Hold the phone on ABNs and ignore the NEMB altogether. One of the biggest gray areas regarding the new expedited review notices is how they'll coordinate with ABNs - but don't expect guidance on that quandary any time soon. HHAs Blast Lack of Education Heads up: HHAs don't have to worry about the aborted Notice of Exclusions from Medicare Benefits (NEMB-HHA). Even though the NEMB is listed on the CMS Web page for beneficiary notices, it is not in effect, CMS officials stressed in the forum.
The Centers for Medicare & Medicaid Services does give some clues on the differences between the new notices and the home health advance beneficiary notice in a new 45 Question and Answer set. "Expedited determination notices are given to alert beneficiaries, prior to discharge, of their right to obtain an independent, immediate review [of] the upcoming end of Medicare covered care from the HHA," CMS explains in Q&A 42.
"The HHABN is given before the delivery of potentially non-covered care, so that the beneficiary can make an informed choice as to whether or not to assume the responsibility for payment," CMS continues. "The HHABN informs beneficiaries that they may be required to pay for care the HHA believes Medicare will not cover. The HHABN will no longer be used to notify beneficiaries of the end of Medicare-covered care rather, the HHA should use expedited determination notices for that purpose."
But during the June 20 special Open Door Forum, CMS officials warned home health agencies not to adopt these new ABN guidelines and the recently proposed forms yet (see Eli's HCW, Vol. XIV, No. 18).
CMS offered contradictory advice in the forum. On one hand, officials said expedited review notices replace ABNs when a beneficiary's Medicare-covered services end. On the other hand, they said agencies should not change anything they're currently doing regarding ABNs, pending finalization of the new forms and rules.

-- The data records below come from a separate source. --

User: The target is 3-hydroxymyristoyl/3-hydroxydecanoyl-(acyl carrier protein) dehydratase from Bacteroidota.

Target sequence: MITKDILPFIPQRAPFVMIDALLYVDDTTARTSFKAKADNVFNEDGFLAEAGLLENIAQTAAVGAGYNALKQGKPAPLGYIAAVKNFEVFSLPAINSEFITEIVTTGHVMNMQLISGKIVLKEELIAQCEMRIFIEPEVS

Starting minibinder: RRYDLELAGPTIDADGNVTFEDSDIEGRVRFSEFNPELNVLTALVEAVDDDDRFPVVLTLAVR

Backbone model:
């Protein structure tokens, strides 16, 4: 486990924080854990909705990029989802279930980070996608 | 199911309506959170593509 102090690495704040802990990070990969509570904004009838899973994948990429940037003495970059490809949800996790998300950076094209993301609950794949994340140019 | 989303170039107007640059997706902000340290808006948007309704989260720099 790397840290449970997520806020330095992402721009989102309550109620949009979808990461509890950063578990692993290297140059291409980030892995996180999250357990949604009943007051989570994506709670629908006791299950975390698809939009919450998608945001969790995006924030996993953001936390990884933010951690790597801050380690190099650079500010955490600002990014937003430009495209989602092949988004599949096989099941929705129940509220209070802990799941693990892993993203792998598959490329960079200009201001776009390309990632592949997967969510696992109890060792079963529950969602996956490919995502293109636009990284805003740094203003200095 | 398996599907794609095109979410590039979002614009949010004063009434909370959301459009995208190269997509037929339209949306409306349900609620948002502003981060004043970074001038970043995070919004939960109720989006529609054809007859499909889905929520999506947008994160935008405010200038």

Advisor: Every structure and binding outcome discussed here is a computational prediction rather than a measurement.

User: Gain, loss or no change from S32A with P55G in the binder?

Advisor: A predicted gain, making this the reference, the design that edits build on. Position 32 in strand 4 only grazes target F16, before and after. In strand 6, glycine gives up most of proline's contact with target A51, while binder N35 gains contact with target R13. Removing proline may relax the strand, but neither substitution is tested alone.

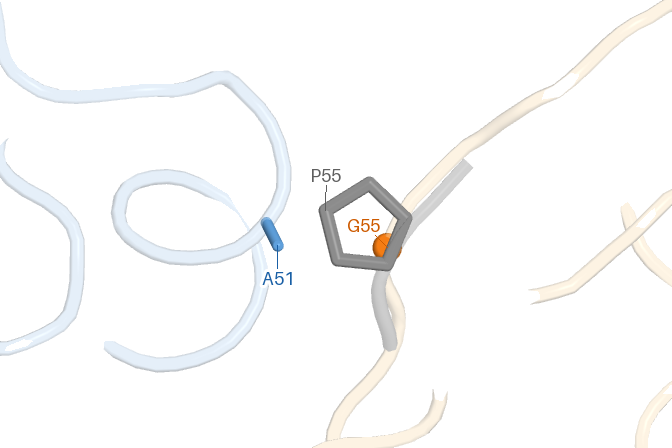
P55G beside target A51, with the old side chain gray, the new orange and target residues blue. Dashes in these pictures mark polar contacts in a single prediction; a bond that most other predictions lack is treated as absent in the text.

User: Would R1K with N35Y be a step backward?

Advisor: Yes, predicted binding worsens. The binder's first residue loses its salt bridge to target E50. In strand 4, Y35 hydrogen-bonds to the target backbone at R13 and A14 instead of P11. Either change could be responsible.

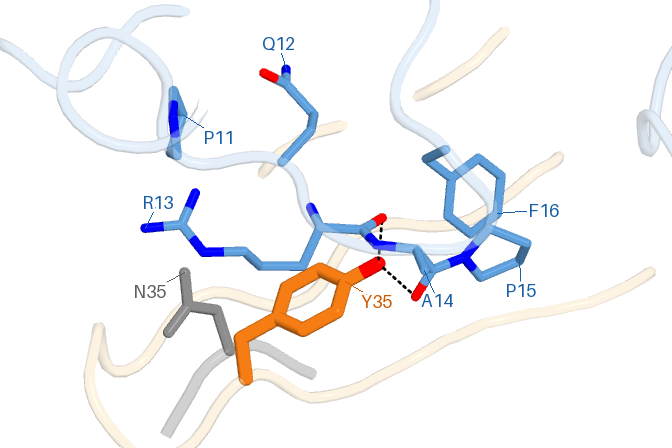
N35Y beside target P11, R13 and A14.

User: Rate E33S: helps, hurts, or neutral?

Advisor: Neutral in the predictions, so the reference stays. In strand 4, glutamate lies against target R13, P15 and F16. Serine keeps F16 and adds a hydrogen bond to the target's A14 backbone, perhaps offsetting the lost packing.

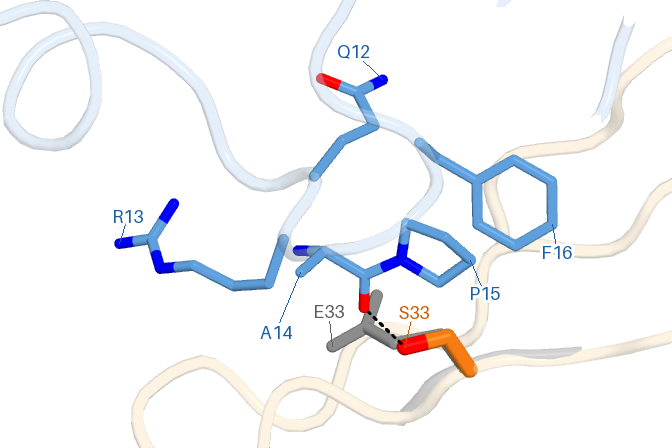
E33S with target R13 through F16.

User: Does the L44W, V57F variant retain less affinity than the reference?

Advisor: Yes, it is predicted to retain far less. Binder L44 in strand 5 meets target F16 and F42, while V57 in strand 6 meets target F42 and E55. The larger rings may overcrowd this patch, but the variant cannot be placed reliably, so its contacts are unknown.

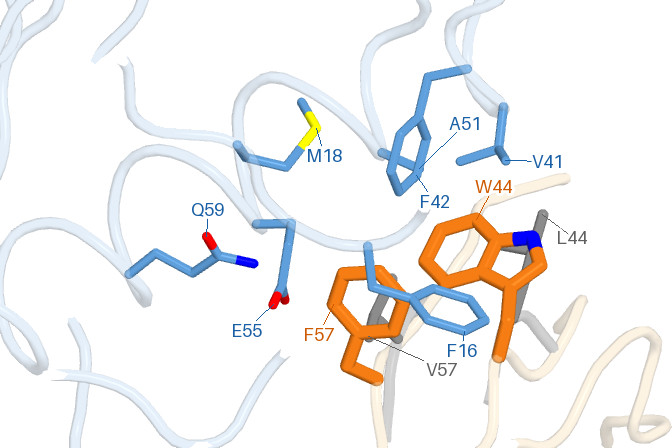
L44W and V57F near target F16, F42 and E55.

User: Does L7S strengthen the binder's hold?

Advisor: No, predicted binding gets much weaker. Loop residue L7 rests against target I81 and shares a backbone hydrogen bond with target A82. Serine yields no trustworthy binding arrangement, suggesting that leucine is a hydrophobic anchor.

"This just isn't ready for implementation," charges Burtonsville, MD-based attorney Elizabeth Hogue. "There are too many unanswered questions."
The relationship between the new expedited review notices and the HHABN is one of the "most problematic" issues regarding the new requirements, Tony Culotta, director of CMS' Medicare Enrollment and Appeals, admitted in the forum. CMS wants to iron out some problems before it finalizes the new ABNs, so it won't make the July 1 start date.
With the revised ABN coming online, the NEMB likely will never see the light of day (see Eli's HCW, Vol. XIV, No. 19). It's "a dinosaur," Culotta noted.
Multiple callers said they thought the NEMB and ABN were going into effect along with the new expedited review notices. One administrator of a San Diego-area agency tells Eli she also was under this impression. "How are we supposed to know?" she asks.
HHAs are disappointed with the lack of education CMS, the intermediaries and many Quality Improvement Organizations have offered on the new notices, numerous agencies tell Eli. In many states, QIOs hadn't contacted providers at all by press time.